* RECORDS FOR THE TASK *

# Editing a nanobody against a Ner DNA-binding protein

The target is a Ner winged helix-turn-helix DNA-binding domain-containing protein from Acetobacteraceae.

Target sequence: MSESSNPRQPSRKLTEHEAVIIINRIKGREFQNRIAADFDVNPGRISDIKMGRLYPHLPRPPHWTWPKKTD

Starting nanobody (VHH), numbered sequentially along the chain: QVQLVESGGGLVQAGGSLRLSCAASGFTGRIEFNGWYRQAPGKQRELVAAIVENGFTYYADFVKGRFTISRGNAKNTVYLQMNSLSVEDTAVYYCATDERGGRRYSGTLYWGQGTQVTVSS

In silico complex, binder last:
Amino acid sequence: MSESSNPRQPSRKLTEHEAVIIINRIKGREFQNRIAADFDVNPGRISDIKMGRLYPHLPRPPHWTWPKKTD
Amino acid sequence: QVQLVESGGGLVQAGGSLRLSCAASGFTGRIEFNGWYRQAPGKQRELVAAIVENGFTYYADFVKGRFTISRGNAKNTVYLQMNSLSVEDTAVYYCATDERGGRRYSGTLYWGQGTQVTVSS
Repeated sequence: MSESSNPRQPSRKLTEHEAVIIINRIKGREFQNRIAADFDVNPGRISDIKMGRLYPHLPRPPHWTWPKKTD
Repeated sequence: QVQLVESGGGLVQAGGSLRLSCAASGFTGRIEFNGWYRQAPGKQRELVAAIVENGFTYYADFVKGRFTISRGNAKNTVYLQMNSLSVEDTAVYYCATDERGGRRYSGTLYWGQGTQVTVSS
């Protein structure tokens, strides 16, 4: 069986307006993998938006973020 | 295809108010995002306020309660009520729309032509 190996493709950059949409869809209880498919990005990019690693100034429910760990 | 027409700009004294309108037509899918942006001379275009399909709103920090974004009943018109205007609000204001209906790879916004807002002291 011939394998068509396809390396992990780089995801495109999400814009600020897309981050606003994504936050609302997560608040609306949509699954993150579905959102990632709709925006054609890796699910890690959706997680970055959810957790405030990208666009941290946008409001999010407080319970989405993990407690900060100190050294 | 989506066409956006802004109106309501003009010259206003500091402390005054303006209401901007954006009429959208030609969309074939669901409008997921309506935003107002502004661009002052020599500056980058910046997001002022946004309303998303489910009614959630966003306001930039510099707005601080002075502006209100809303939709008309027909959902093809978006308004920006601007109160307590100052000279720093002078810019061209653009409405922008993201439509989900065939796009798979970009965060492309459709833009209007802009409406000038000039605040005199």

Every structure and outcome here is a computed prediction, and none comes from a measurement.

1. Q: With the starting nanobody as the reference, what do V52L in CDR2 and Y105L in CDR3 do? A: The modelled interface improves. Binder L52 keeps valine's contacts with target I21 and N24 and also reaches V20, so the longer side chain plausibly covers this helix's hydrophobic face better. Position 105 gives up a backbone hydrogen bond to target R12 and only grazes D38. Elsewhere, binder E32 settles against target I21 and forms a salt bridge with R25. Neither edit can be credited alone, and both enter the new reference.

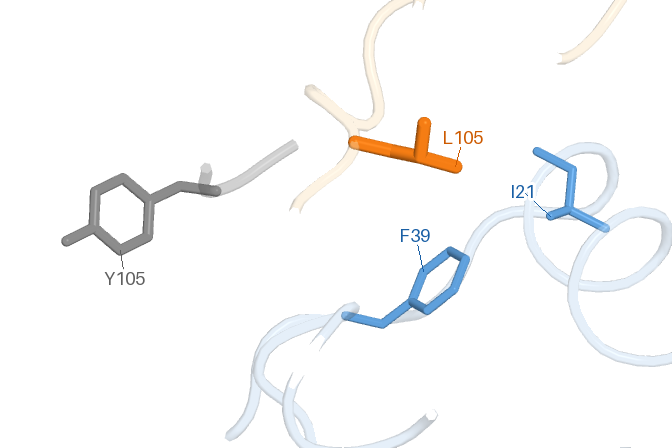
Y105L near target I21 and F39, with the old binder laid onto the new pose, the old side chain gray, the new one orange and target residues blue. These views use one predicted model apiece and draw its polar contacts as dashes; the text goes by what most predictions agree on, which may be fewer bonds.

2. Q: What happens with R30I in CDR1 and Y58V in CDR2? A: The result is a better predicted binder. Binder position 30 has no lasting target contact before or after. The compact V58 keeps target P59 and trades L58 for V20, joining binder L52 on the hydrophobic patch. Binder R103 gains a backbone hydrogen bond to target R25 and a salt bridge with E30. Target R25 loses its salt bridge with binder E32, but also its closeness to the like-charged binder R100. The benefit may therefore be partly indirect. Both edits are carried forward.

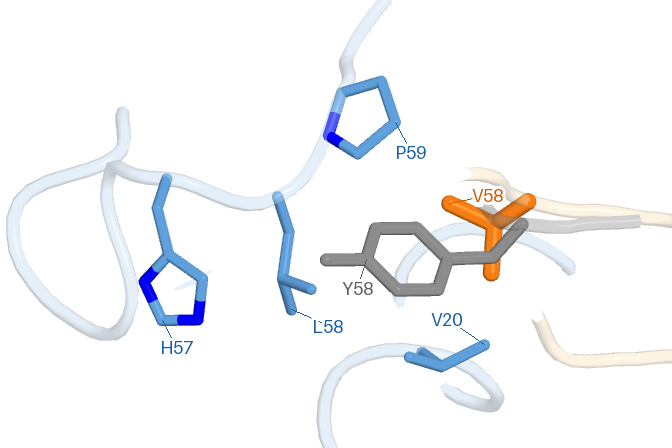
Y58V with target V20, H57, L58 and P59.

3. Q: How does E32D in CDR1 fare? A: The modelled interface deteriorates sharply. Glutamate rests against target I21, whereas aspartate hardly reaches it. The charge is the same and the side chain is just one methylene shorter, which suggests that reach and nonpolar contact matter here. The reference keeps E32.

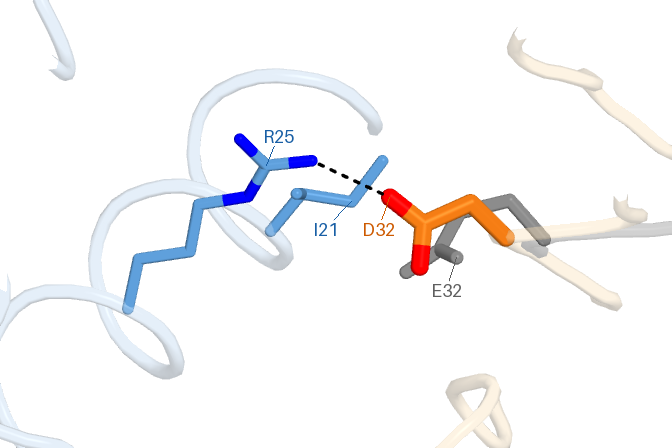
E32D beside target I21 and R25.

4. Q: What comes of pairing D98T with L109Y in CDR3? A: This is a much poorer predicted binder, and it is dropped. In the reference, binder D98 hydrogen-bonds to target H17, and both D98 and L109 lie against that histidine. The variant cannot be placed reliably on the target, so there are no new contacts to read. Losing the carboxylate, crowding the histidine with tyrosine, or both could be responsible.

* WHAT IS EXPECTED *
Starting at the top of the data above, repeat every line exactly until the line containing "Every structure and" has been given, then stop.

* SOLUTION FOR THIS EXERCISE *
# Editing a nanobody against a Ner DNA-binding protein

The target is a Ner winged helix-turn-helix DNA-binding domain-containing protein from Acetobacteraceae.

Target sequence: MSESSNPRQPSRKLTEHEAVIIINRIKGREFQNRIAADFDVNPGRISDIKMGRLYPHLPRPPHWTWPKKTD

Starting nanobody (VHH), numbered sequentially along the chain: QVQLVESGGGLVQAGGSLRLSCAASGFTGRIEFNGWYRQAPGKQRELVAAIVENGFTYYADFVKGRFTISRGNAKNTVYLQMNSLSVEDTAVYYCATDERGGRRYSGTLYWGQGTQVTVSS

In silico complex, binder last:
Amino acid sequence: MSESSNPRQPSRKLTEHEAVIIINRIKGREFQNRIAADFDVNPGRISDIKMGRLYPHLPRPPHWTWPKKTD
Amino acid sequence: QVQLVESGGGLVQAGGSLRLSCAASGFTGRIEFNGWYRQAPGKQRELVAAIVENGFTYYADFVKGRFTISRGNAKNTVYLQMNSLSVEDTAVYYCATDERGGRRYSGTLYWGQGTQVTVSS
Repeated sequence: MSESSNPRQPSRKLTEHEAVIIINRIKGREFQNRIAADFDVNPGRISDIKMGRLYPHLPRPPHWTWPKKTD
Repeated sequence: QVQLVESGGGLVQAGGSLRLSCAASGFTGRIEFNGWYRQAPGKQRELVAAIVENGFTYYADFVKGRFTISRGNAKNTVYLQMNSLSVEDTAVYYCATDERGGRRYSGTLYWGQGTQVTVSS
């Protein structure tokens, strides 16, 4: 069986307006993998938006973020 | 295809108010995002306020309660009520729309032509 190996493709950059949409869809209880498919990005990019690693100034429910760990 | 027409700009004294309108037509899918942006001379275009399909709103920090974004009943018109205007609000204001209906790879916004807002002291 011939394998068509396809390396992990780089995801495109999400814009600020897309981050606003994504936050609302997560608040609306949509699954993150579905959102990632709709925006054609890796699910890690959706997680970055959810957790405030990208666009941290946008409001999010407080319970989405993990407690900060100190050294 | 989506066409956006802004109106309501003009010259206003500091402390005054303006209401901007954006009429959208030609969309074939669901409008997921309506935003107002502004661009002052020599500056980058910046997001002022946004309303998303489910009614959630966003306001930039510099707005601080002075502006209100809303939709008309027909959902093809978006308004920006601007109160307590100052000279720093002078810019061209653009409405922008993201439509989900065939796009798979970009965060492309459709833009209007802009409406000038000039605040005199």

Every structure and outcome here is a computed prediction, and none comes from a measurement.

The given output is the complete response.